Farmers covered by federal crop insurance may not only have had their losses covered and avoided financial devastation during this year’s drought, but might have made more money than they had predicted in March, said a University of Missouri Extension economist.

“Insured farmers had a pretty good year,” said Ray Massey earlier this month at the MU Extension Agriculture and Natural Resources Annual Conference at the MU Bradford Research Center.

In 2012, approximately 70 percent of Missouri farm acres were revenue-protected by the Federal Crop Insurance Corporation (FCIC), Massey said. Another 13 percent had insurance based on yield protection.

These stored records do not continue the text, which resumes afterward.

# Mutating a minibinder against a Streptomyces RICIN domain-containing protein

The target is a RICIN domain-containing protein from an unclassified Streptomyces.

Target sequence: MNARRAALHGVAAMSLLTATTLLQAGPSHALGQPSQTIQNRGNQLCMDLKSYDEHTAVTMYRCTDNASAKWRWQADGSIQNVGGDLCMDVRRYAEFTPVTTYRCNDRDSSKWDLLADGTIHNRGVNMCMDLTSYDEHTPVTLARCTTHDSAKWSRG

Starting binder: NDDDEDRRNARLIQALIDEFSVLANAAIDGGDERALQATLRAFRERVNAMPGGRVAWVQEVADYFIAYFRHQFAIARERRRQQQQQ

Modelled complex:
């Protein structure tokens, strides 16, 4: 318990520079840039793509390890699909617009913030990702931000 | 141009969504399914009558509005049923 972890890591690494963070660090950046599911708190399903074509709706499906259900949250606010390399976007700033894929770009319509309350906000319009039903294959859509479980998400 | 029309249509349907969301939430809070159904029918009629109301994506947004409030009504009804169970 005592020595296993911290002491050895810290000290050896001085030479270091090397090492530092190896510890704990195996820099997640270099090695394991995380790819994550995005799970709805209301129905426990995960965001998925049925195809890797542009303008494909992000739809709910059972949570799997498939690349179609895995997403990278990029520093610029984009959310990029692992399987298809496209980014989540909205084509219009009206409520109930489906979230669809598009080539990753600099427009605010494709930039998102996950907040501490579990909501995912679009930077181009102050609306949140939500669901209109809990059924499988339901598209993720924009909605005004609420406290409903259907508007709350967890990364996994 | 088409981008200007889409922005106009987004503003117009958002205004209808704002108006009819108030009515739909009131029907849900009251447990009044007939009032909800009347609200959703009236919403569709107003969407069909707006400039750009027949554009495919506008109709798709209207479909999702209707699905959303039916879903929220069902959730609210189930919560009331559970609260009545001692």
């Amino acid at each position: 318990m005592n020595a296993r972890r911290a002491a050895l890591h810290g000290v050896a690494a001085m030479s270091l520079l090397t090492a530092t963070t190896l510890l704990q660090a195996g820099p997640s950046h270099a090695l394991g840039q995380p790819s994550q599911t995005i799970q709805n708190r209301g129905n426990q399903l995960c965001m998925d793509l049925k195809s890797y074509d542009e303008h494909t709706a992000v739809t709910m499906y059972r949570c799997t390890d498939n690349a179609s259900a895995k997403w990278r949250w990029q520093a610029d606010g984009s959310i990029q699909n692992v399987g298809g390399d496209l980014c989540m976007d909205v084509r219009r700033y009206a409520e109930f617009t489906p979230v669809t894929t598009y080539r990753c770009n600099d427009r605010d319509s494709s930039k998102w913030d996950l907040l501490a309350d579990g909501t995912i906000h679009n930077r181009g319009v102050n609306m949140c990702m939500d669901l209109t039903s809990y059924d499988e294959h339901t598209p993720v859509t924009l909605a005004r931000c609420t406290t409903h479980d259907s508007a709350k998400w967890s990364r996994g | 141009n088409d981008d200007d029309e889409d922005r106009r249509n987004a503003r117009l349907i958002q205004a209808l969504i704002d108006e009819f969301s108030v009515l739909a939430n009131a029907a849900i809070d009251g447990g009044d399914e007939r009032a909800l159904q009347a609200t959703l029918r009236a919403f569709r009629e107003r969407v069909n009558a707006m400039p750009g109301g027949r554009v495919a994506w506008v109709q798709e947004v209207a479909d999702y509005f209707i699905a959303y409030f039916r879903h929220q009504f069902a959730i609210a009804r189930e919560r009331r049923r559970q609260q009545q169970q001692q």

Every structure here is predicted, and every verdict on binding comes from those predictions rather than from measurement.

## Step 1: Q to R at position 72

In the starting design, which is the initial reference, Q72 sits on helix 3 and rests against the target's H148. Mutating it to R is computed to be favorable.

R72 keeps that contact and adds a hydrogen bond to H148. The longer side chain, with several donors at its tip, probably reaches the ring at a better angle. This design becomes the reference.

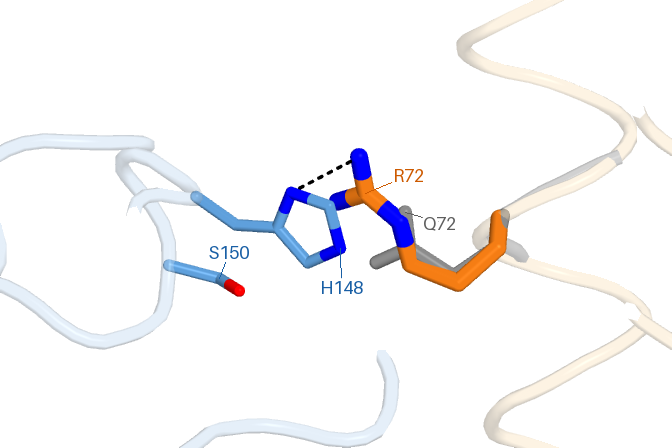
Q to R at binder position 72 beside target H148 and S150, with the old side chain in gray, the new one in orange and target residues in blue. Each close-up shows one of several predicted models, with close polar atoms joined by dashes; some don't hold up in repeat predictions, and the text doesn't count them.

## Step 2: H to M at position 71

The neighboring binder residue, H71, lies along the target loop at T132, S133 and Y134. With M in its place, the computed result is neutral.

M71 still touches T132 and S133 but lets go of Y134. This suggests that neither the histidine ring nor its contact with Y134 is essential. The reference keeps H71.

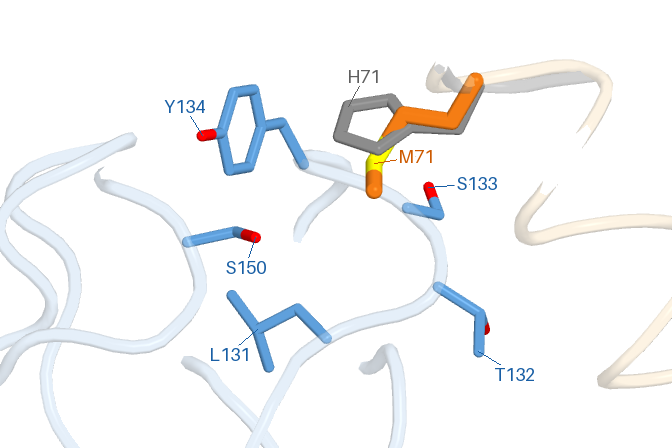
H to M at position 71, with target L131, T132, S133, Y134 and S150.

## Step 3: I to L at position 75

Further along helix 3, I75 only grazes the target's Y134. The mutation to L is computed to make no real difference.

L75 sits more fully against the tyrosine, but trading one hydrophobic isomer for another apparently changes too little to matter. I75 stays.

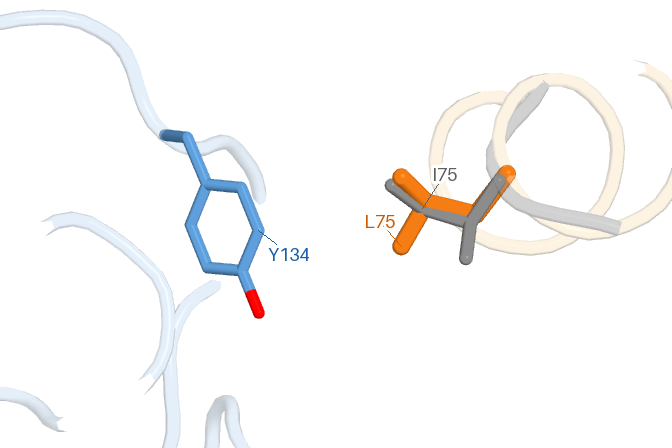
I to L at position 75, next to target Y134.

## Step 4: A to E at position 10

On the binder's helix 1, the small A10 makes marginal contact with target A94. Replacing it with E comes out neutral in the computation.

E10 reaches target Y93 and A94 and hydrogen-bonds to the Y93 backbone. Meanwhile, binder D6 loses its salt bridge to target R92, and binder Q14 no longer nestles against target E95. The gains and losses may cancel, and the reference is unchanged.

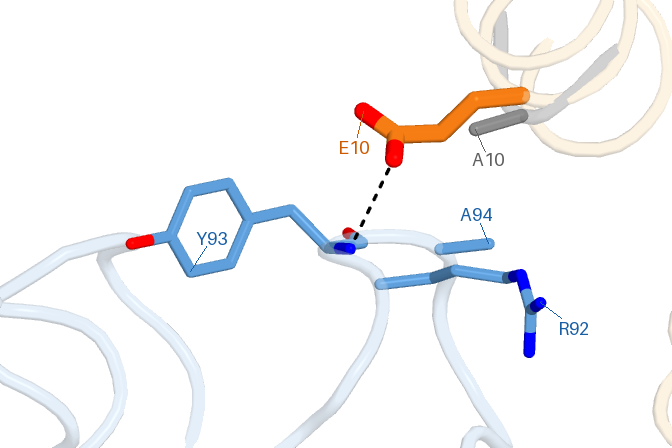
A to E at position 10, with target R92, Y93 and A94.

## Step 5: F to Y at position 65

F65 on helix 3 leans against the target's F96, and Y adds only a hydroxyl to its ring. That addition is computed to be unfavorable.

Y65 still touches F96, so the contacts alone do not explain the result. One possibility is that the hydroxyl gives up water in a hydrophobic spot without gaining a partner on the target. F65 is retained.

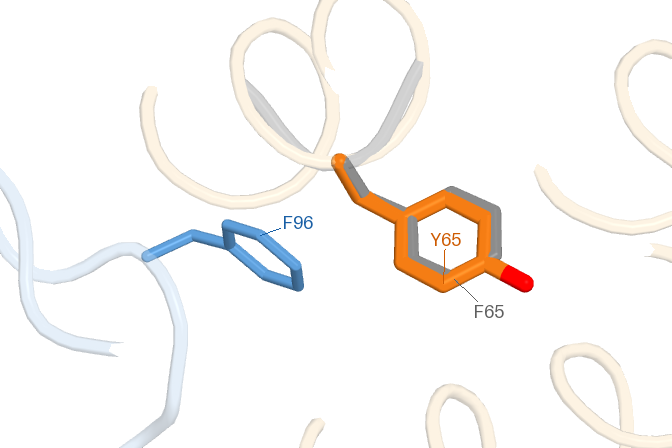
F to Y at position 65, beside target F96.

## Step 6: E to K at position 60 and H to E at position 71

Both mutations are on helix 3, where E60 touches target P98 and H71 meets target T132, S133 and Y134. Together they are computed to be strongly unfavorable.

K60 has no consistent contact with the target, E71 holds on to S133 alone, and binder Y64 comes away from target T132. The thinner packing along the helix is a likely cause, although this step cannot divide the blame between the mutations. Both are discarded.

“In a tough year like 2012, crop insurance is the difference between financial hardship and getting the crop into the ground next year,” said FCIC manager William J. Murphy.

Over a 10-year period in Missouri, $1.80 in federal crop insurance indemnities was paid out for every $1 paid in premium by farmers, said Ron Plain, MU Extension economist and professor of agricultural economics at MU’s College of Agriculture, Food and Natural Resources. “For the state of Missouri, it’s a good investment.”

Massey said most farmers did not take crop insurance until after 1990, when participation was a prerequisite to take part in other federal programs.

The federal government subsidizes crop insurance to give farmers an incentive to purchase it and to reinsure insurance companies that might have large losses from years like this one.

The USDA Risk Management Agency sets the costs, which vary by the level of coverage the farmer chooses. Because the cost is the same from agent to agent, Massey recommends that farmers choose an agent based upon their service.

Farmers who receive indemnities totaling more than $200,000 should expect to be audited by FCIC, he said.